What is required
Each line of the material must appear again in the answer, exactly.

Provided data
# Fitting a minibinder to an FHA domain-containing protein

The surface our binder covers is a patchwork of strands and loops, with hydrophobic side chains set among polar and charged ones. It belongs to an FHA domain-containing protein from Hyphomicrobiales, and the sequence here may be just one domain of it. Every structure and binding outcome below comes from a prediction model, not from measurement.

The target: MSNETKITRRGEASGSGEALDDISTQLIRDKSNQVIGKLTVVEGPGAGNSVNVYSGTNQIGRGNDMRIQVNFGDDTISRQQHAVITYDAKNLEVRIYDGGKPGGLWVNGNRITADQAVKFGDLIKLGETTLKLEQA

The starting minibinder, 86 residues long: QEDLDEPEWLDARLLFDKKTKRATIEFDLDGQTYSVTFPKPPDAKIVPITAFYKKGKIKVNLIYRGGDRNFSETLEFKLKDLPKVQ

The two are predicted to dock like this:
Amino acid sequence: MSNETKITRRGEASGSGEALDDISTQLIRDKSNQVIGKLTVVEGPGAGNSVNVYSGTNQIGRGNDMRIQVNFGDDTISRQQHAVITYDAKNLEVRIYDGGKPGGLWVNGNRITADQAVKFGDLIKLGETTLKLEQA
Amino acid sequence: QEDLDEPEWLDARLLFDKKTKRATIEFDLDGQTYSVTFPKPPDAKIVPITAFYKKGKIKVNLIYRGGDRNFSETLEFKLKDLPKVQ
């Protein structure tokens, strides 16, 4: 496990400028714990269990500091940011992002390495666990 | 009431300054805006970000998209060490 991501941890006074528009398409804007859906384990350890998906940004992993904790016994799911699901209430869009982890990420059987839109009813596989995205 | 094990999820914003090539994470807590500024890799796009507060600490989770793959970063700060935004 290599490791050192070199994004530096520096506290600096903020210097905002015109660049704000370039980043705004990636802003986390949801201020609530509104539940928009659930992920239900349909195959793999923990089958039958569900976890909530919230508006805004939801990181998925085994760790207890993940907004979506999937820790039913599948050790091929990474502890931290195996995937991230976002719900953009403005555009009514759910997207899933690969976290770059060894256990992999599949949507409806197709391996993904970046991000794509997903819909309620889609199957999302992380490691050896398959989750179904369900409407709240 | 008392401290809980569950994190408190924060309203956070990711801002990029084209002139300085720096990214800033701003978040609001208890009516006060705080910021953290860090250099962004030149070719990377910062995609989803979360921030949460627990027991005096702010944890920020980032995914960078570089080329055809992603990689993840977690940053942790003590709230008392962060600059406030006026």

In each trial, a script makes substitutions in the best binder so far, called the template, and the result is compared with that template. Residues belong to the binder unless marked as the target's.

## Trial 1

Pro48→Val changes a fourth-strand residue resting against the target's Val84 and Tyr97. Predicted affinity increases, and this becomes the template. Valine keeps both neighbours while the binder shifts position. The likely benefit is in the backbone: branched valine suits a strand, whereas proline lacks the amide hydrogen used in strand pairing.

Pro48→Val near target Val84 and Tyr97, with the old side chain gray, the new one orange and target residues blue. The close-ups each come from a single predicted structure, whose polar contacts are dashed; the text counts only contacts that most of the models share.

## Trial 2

Task output
# Fitting a minibinder to an FHA domain-containing protein

The surface our binder covers is a patchwork of strands and loops, with hydrophobic side chains set among polar and charged ones. It belongs to an FHA domain-containing protein from Hyphomicrobiales, and the sequence here may be just one domain of it. Every structure and binding outcome below comes from a prediction model, not from measurement.

The target: MSNETKITRRGEASGSGEALDDISTQLIRDKSNQVIGKLTVVEGPGAGNSVNVYSGTNQIGRGNDMRIQVNFGDDTISRQQHAVITYDAKNLEVRIYDGGKPGGLWVNGNRITADQAVKFGDLIKLGETTLKLEQA

The starting minibinder, 86 residues long: QEDLDEPEWLDARLLFDKKTKRATIEFDLDGQTYSVTFPKPPDAKIVPITAFYKKGKIKVNLIYRGGDRNFSETLEFKLKDLPKVQ

The two are predicted to dock like this:
Amino acid sequence: MSNETKITRRGEASGSGEALDDISTQLIRDKSNQVIGKLTVVEGPGAGNSVNVYSGTNQIGRGNDMRIQVNFGDDTISRQQHAVITYDAKNLEVRIYDGGKPGGLWVNGNRITADQAVKFGDLIKLGETTLKLEQA
Amino acid sequence: QEDLDEPEWLDARLLFDKKTKRATIEFDLDGQTYSVTFPKPPDAKIVPITAFYKKGKIKVNLIYRGGDRNFSETLEFKLKDLPKVQ
């Protein structure tokens, strides 16, 4: 496990400028714990269990500091940011992002390495666990 | 009431300054805006970000998209060490 991501941890006074528009398409804007859906384990350890998906940004992993904790016994799911699901209430869009982890990420059987839109009813596989995205 | 094990999820914003090539994470807590500024890799796009507060600490989770793959970063700060935004 290599490791050192070199994004530096520096506290600096903020210097905002015109660049704000370039980043705004990636802003986390949801201020609530509104539940928009659930992920239900349909195959793999923990089958039958569900976890909530919230508006805004939801990181998925085994760790207890993940907004979506999937820790039913599948050790091929990474502890931290195996995937991230976002719900953009403005555009009514759910997207899933690969976290770059060894256990992999599949949507409806197709391996993904970046991000794509997903819909309620889609199957999302992380490691050896398959989750179904369900409407709240 | 008392401290809980569950994190408190924060309203956070990711801002990029084209002139300085720096990214800033701003978040609001208890009516006060705080910021953290860090250099962004030149070719990377910062995609989803979360921030949460627990027991005096702010944890920020980032995914960078570089080329055809992603990689993840977690940053942790003590709230008392962060600059406030006026």

In each trial, a script makes substitutions in the best binder so far, called the template, and the result is compared with that template. Residues belong to the binder unless marked as the target's.

## Trial 1

Pro48→Val changes a fourth-strand residue resting against the target's Val84 and Tyr97. Predicted affinity increases, and this becomes the template. Valine keeps both neighbours while the binder shifts position. The likely benefit is in the backbone: branched valine suits a strand, whereas proline lacks the amide hydrogen used in strand pairing.

Pro48→Val near target Val84 and Tyr97, with the old side chain gray, the new one orange and target residues blue. The close-ups each come from a single predicted structure, whose polar contacts are dashed; the text counts only contacts that most of the models share.

## Trial 2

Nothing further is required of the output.